Song by Kanye West featuring Vory

from the album Donda
- Released: August 29, 2021
- Recorded: May 13 – August 2021
- Length: 2:58
- Label: GOOD; Def Jam;
- Songwriters: Kanye West; Tavoris Hollins; Jahmal Gwin; Mike Lévy; Jahshua Brown; Douglas Brown; Frankie Smith;
- Producers: Kanye West; BoogzDaBeast; Cashmere Brown; Gesaffelstein;

= No Child Left Behind (song) =

"No Child Left Behind" is a song by American rapper Kanye West from his tenth studio album, Donda (2021). The song includes vocals from fellow American rapper Vory. It was performed by the Sunday Service Choir on Halloween 2021, with additional contributions from Justin Bieber. In July 2021, the song was used in a Beats by Dre commercial during Game 6 of the NBA Finals, which stars Sha'Carri Richardson.

==Background==
During Dondas first public listening event at Mercedes-Benz Stadium in Atlanta on July 22, 2021, "No Child Left Behind" was previewed by West, with vocals from Vory, but was previously previewed as a one-minute snippet in a Beats by Dre commercial featuring Sha'Carri Richardson, prior to the listening party. In the commercial, West suggested that the album would be released on July 23, and the ad would also air at the NBA Finals. Shortly after the commercial aired, French producer Gesaffelstein stated that he had produced the song.

Speaking to XXL about working with West, Vory mentioned the faith the rapper has put in him musically, explaining that they are understanding of one another while saying their "vibe is crazy". Vory detailed that even West's childhood friends recognize the vibe, saying of them collaborating, "You would think y'all have known each other for years." The rapper recalled that West originally set out to create an entirely different song titled "Never Abandon Your Child", until he told him to use a different saying of the same meaning, specifying that a quote would be preferable. Vory also stated that West advised him to gain a proper fanbase by putting careful thought into creating a discography, rather than gathering popularity via gimmicks or internet skills.

==Release and promotion==
On August 29, 2021, "No Child Left Behind" was included as the 23rd track on West's 10th studio album Donda, while it stands as the last track before the second versions of songs. A collaboration with West and athlete Sha'Carri Richardson for Game 6 of the 2021 NBA Finals was teased via Beats by Dre's Twitter account on July 20, 2021, with the account mentioning the game number alongside tagging West and Richardson. That same day, a Beats by Dre commercial that stars Richardson and was edited by West premiered during Game Six of the finals, scored by a one-minute excerpt of "No Child Left Behind", marking one of the first snippets from the album. For the conclusion of the second Donda listening event at Mercedes-Benz Stadium on August 5, 2021, the song was played as West rose to the ceiling by harness, in a manner that was described by Variety as resembling an ascent to heaven.

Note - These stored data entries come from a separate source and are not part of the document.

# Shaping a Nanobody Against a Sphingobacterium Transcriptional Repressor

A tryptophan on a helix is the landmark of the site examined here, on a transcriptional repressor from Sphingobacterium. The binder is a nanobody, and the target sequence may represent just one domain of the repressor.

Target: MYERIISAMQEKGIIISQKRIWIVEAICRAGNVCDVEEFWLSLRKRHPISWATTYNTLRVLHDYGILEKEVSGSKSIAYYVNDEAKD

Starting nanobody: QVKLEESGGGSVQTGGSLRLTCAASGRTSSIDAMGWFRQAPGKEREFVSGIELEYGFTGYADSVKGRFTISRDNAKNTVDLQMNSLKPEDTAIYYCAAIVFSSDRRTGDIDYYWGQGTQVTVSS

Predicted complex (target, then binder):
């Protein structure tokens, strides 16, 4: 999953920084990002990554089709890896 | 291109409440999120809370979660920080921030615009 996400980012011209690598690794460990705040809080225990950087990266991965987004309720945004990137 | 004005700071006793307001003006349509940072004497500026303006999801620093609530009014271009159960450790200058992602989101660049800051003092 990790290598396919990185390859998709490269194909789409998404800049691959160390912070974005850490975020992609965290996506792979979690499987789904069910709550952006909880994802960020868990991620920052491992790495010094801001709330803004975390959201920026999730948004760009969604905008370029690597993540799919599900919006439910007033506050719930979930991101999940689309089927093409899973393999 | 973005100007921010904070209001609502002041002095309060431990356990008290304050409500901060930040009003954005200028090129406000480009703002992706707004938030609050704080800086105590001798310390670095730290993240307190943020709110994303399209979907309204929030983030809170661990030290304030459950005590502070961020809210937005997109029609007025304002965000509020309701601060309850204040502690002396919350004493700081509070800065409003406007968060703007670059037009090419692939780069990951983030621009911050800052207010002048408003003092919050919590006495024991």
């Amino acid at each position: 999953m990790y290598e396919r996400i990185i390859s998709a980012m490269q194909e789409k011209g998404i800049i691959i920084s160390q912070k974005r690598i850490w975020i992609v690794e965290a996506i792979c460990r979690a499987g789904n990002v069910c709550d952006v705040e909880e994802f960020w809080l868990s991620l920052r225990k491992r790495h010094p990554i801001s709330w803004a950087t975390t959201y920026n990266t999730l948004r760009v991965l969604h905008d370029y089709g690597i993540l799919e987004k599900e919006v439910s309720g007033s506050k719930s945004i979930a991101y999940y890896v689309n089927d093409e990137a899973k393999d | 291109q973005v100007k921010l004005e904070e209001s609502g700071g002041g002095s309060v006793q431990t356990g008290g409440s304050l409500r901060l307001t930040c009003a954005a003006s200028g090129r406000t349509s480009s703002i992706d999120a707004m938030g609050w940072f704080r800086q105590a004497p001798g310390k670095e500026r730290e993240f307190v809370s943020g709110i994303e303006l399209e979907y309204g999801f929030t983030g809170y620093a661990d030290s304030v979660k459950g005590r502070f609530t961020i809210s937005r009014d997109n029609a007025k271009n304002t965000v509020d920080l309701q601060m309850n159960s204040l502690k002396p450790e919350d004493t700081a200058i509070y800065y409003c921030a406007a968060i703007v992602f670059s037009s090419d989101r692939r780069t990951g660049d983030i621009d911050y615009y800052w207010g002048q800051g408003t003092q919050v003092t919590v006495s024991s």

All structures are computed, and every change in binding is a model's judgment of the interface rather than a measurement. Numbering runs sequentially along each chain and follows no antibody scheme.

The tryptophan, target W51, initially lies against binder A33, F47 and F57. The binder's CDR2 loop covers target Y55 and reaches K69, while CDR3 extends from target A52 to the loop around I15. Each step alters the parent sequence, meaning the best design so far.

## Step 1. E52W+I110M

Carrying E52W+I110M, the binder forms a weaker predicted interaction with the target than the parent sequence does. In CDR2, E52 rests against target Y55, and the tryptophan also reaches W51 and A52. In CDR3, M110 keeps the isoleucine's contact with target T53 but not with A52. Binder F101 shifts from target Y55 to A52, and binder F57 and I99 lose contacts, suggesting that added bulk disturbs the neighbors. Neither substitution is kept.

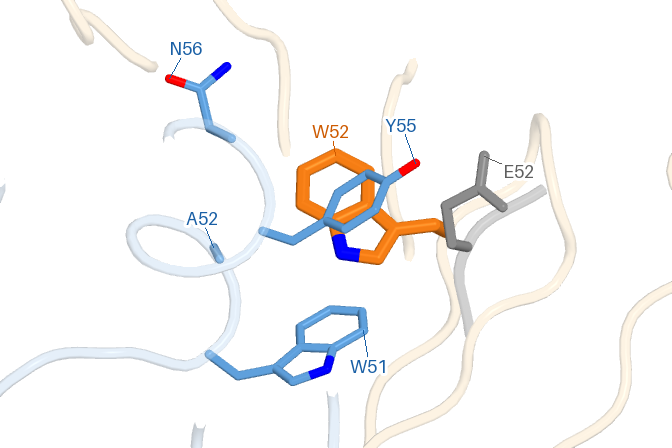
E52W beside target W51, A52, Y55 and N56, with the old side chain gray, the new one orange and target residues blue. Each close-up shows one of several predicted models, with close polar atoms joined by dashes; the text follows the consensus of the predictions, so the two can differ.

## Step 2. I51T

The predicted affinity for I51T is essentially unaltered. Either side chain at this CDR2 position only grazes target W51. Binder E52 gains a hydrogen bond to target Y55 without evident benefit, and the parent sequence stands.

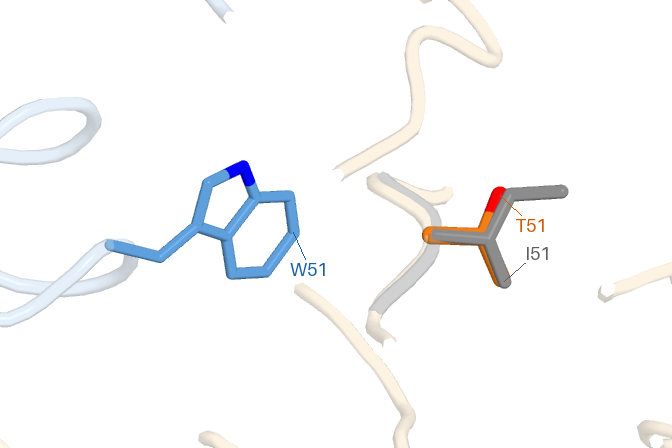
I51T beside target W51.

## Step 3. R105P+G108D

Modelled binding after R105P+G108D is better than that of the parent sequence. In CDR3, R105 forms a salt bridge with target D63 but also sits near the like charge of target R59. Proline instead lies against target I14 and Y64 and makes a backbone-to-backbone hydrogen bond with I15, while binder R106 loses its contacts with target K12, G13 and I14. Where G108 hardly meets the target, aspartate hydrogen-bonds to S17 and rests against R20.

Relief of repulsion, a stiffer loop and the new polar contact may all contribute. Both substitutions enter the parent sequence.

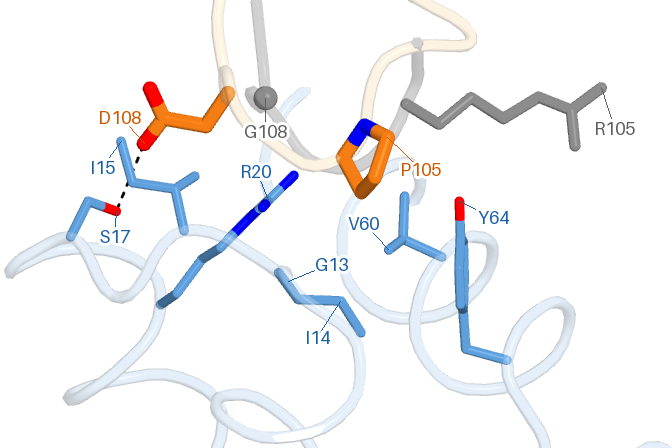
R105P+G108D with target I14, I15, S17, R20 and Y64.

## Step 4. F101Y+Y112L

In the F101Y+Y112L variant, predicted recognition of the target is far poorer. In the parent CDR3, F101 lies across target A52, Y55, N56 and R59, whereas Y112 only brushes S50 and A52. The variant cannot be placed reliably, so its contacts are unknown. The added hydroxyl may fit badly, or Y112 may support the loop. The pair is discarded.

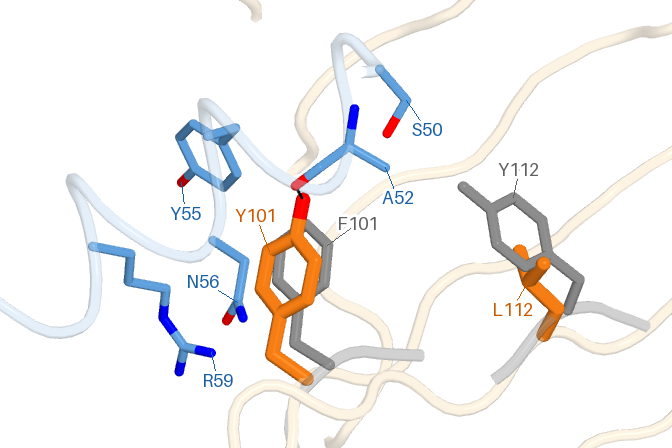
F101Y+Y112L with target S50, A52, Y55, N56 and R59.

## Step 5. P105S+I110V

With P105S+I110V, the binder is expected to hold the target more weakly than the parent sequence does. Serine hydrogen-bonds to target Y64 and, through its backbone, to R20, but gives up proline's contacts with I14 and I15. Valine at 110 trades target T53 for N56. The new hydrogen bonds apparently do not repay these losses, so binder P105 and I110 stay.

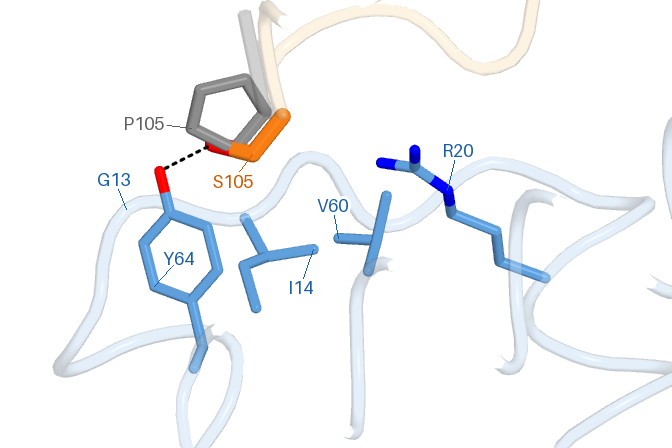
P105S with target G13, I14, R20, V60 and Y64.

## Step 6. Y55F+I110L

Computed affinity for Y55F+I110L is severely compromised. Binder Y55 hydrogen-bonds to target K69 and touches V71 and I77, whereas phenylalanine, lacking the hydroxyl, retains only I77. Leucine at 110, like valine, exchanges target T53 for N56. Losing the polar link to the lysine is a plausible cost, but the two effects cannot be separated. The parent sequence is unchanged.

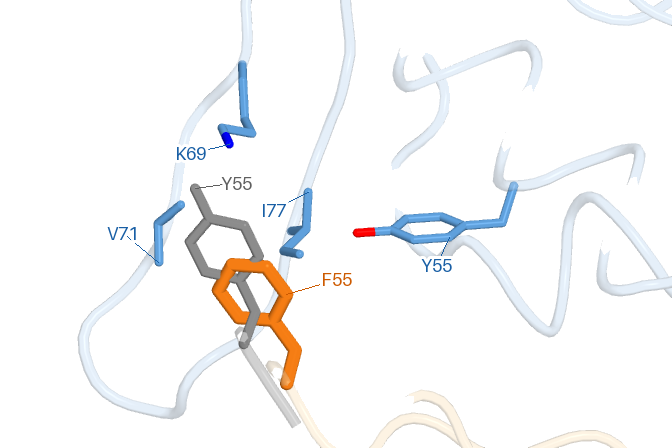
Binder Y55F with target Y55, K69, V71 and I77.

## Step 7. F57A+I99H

On October 31, 2021, West's group the Sunday Service Choir performed a gospel rendition of the song as the opener for their Halloween concert at an undisclosed rooftop location. During the performance, Canadian singer Justin Bieber contributed harmonies.

==Charts==

===Weekly charts===

Chart performance for "No Child Left Behind"
| Chart (2021) | Peak position |
|---|---|
| Australia (ARIA) | 31 |
| Canada Hot 100 (Billboard) | 42 |
| Denmark (Tracklisten) | 38 |
| France (SNEP) | 117 |
| Global 200 (Billboard) | 42 |
| Iceland (Tónlistinn) | 17 |
| Lithuania (AGATA) | 40 |
| Norway (VG-lista) | 29 |
| Portugal (AFP) | 63 |
| South Africa (TOSAC) | 15 |
| Sweden (Sverigetopplistan) | 36 |
| US Billboard Hot 100 | 53 |
| US Hot Christian Songs (Billboard) | 15 |
| US Gospel Songs (Billboard) | 15 |

===Year-end charts===

2021 year-end chart performance for "No Child Left Behind"
| Chart (2021) | Position |
|---|---|
| US Christian Songs (Billboard) | 55 |
| US Gospel Songs (Billboard) | 19 |

== Certifications ==

Certifications for "No Child Left Behind"
| Region | Certification | Certified units/sales |
| United States (RIAA) | Gold | 500,000^{‡} |
^{‡} Sales+streaming figures based on certification alone.